Hi everyone,
I am doing a PCA analysis with my RNASeq data and I want to konw whether the genotypes have a great effect on the gene expression. I have four genotypes :G0(wild type),G1,G2,G3 and three time points: T1,T2,T3. All the values in the dataset are Log2FC values compared to wild type.

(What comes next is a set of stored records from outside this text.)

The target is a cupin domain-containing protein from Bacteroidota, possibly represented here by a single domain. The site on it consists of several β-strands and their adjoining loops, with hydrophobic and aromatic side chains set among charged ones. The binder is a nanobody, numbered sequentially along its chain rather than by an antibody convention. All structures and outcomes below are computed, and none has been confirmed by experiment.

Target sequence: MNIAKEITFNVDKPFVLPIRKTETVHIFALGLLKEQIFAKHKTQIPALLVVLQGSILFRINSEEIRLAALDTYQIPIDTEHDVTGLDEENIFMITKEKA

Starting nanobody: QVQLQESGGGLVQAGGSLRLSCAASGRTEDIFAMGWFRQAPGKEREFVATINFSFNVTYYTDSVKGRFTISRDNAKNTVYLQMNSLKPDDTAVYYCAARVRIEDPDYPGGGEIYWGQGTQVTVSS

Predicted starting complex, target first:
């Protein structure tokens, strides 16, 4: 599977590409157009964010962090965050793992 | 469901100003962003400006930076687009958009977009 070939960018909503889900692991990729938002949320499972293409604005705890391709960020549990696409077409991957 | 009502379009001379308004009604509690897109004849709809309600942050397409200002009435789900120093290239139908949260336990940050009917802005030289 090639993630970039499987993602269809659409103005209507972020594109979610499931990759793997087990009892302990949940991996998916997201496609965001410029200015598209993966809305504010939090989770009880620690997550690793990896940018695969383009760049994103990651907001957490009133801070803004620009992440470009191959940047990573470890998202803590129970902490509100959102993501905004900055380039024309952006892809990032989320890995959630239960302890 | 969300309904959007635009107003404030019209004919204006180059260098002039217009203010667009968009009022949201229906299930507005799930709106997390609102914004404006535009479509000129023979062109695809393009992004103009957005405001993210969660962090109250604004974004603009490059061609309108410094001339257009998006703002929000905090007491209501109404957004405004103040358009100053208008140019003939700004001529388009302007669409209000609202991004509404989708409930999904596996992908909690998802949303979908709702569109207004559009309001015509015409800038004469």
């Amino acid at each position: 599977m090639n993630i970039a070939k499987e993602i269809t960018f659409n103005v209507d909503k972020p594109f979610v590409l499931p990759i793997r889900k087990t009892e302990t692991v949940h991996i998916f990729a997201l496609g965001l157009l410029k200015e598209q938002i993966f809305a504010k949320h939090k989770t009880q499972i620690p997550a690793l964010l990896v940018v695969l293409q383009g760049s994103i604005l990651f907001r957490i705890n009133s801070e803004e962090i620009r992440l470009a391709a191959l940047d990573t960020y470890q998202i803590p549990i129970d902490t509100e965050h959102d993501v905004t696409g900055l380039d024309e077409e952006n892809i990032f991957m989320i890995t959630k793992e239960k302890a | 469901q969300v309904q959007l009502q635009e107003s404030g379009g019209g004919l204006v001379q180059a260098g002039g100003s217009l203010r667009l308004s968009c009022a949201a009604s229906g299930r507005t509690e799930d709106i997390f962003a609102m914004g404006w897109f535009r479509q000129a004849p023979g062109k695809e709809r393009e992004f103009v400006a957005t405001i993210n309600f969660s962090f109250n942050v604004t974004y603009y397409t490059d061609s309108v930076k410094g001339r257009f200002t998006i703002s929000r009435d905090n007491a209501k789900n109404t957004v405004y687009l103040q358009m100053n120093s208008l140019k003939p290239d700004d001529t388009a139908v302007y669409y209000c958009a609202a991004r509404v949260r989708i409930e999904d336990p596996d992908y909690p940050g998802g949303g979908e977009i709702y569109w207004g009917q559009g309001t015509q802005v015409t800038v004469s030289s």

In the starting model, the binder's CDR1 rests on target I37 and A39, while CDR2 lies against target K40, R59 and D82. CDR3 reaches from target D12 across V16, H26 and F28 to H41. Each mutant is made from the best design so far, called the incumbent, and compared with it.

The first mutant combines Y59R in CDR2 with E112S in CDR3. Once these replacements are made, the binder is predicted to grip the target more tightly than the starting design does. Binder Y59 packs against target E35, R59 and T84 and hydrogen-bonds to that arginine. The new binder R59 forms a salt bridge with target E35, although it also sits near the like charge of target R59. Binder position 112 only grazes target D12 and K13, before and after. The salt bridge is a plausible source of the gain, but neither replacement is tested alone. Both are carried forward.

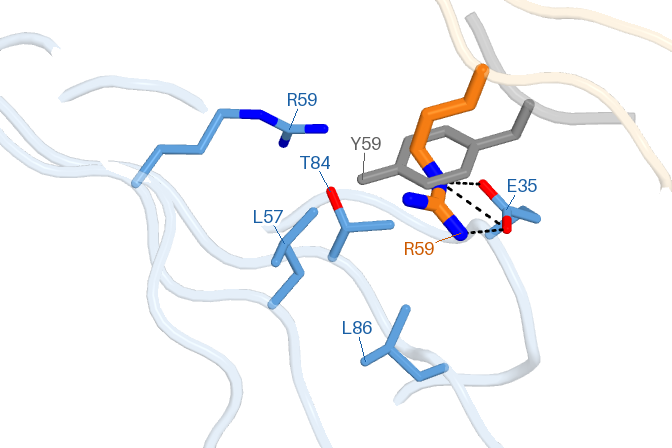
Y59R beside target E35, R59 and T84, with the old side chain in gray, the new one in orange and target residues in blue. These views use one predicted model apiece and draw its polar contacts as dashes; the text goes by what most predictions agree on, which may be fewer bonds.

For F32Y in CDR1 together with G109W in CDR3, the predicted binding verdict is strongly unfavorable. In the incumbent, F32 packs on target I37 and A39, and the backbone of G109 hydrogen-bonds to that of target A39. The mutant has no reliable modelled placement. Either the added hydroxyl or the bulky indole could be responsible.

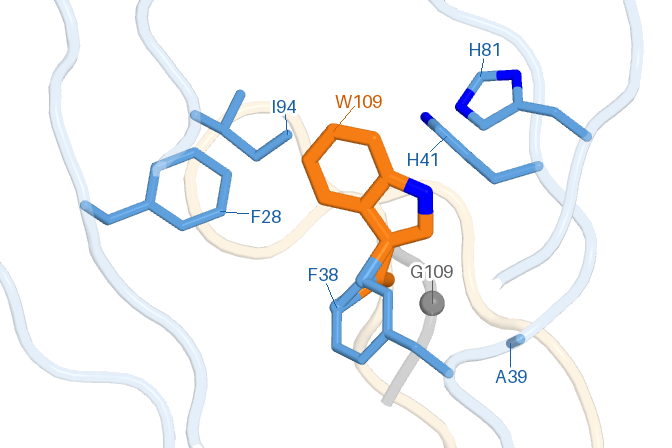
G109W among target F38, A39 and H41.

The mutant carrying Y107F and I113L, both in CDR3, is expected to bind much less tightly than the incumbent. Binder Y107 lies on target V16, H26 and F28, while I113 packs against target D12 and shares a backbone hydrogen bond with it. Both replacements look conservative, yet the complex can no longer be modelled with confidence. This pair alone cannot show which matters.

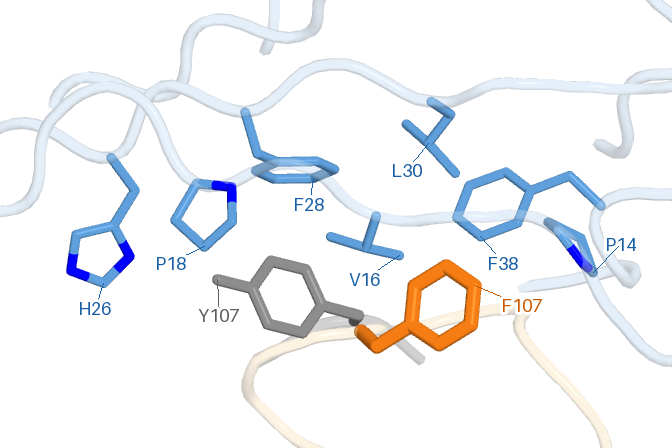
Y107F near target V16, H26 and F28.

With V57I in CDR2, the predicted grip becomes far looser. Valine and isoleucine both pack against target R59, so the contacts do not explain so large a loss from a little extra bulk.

The data looks like this:
Gene | Genotype | T1 | T2 | T3 |
a1 | G1 | . | . | . |
a2 | G1 | . | . | . |
a3 | G1 | . | . | . |
a4 | G1 | . | . | . |
a5 | G1 | . | . | . |
a6 | G1 | . | . | . |
a7 | G1 | . | . | . |
a8 | G1 | . | . | . |
a9 | G1 | . | . | . |
a10 | G1 | . | . | . |
a1 | G2 | . | . | . |
a2 | G2 | . | . | . |
a3 | G2 | . | . | . |
a4 | G2 | . | . | . |
a5 | G2 | . | . | . |
a6 | G2 | . | . | . |
a7 | G2 | . | . | . |
a8 | G2 | . | . | . |
a9 | G2 | . | . | . |
a10 | G2 | . | . | . |
a1 | G3 | . | . | . |
a2 | G3 | . | . | . |
a3 | G3 | . | . | . |
a4 | G3 | . | . | . |
a5 | G3 | . | . | . |
a6 | G3 | . | . | . |
a7 | G3 | . | . | . |
a8 | G3 | . | . | . |
a9 | G3 | . | . | . |
a10 | G3 | . | . |
.After the PCA analysis, all the dots red, blue and green (represent three different genotypes ) are stacked together, they are not clustered according to genotypes. I am not sure this is what it is or there is something wrong with my data format. Thanks for your help in advance. |
What do the dots mean in your description of the data? What commands did you use to generate the PCA plot? Can you give us a picture of what the PCA plot actually looks like?